Additionally, if you are taking any of the medications listed below, you should avoid using corn silk as well:
- Blood thinners
- Anti-inflammatory drugs
- Diabetes medicine
- Blood pressure drugs
If you take potassium supplements or undergo treatment for hypokalemia, you should avoid this product because corn silk may increase potassium excretion .
Additionally, it is critical to consider the supplement’s quality.
Herbal supplements are not regulated in certain countries, including the United States. As a result, it is recommended that you select a brand that has been tested by a third party, such as United States Pharmacopeia (USP), ConsumerLab, or the NSF International.

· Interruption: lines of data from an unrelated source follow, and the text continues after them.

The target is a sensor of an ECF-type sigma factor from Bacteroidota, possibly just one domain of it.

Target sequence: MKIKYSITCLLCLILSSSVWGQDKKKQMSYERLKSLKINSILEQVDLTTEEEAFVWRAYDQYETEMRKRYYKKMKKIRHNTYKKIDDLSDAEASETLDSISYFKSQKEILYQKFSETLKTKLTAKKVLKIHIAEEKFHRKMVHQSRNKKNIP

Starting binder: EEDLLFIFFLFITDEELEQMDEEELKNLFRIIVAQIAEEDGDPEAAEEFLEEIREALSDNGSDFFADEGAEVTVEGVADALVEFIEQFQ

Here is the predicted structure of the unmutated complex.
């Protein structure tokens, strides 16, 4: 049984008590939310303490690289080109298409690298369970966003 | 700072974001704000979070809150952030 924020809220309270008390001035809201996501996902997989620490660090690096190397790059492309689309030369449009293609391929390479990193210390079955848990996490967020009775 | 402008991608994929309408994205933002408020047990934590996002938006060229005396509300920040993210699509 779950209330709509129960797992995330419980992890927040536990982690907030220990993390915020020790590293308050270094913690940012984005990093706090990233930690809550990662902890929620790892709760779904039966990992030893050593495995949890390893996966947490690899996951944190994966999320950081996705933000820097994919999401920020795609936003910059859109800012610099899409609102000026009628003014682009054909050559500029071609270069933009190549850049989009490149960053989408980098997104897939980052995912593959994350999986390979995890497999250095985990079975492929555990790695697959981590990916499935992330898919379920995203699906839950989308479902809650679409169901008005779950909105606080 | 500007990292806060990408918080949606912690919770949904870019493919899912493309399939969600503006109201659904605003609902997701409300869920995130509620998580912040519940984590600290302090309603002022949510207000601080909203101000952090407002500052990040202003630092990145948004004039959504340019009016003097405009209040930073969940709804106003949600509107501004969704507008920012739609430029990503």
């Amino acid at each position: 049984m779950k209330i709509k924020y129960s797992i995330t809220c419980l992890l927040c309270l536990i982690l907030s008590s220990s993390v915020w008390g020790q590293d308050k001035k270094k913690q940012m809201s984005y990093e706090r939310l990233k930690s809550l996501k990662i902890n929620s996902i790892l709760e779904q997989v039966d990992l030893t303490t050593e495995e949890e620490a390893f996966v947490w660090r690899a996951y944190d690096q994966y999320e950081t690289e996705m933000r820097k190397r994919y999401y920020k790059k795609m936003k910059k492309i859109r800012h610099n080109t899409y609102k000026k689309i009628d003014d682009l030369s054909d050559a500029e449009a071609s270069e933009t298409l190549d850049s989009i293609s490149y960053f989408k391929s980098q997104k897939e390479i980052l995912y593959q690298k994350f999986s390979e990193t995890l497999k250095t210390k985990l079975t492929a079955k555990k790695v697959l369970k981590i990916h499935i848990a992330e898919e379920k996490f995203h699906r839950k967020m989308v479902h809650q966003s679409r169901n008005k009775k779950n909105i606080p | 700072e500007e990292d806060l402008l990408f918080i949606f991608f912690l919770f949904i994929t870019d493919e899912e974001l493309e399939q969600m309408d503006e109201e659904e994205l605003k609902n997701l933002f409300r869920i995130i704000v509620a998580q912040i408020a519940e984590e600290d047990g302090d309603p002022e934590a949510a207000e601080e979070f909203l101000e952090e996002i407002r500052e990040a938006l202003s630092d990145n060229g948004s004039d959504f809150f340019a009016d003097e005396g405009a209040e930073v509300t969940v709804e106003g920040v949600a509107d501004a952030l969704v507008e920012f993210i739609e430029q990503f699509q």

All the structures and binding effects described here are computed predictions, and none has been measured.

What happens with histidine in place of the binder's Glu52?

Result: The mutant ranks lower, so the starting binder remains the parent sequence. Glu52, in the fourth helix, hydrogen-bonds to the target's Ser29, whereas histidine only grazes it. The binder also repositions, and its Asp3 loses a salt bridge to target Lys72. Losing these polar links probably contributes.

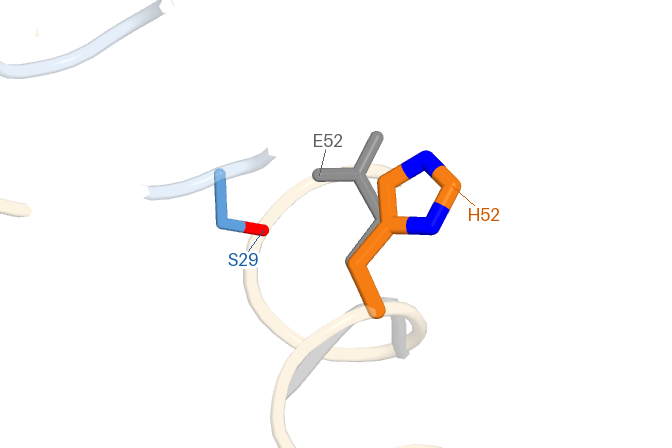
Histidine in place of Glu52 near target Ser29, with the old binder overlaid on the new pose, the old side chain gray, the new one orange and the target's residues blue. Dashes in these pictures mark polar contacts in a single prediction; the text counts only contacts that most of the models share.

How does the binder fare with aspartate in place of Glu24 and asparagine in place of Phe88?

Always check the ingredient list on the label, as additional herbs are occasionally added.
Consult your doctor if you’re unsure if corn silk is right for you.
Bottomline: Health Benefits and Side Effects of Corn Silk
It has been famous in traditional Chinese and Native American medicine for hundreds of years. Corn silk is a natural corn fiber that comes from the cob.
Although research on this supplement is not a lot, some studies indicate that it may help reduce blood pressure, blood sugar, and inflammation.
While corn silk is probably safe for the majority of people, you should consult your physician before taking it.
Disclaimer: This article is only a guide. It does not substitute the advice given by your own healthcare professional. Before making any health-related decision, consult your healthcare professional.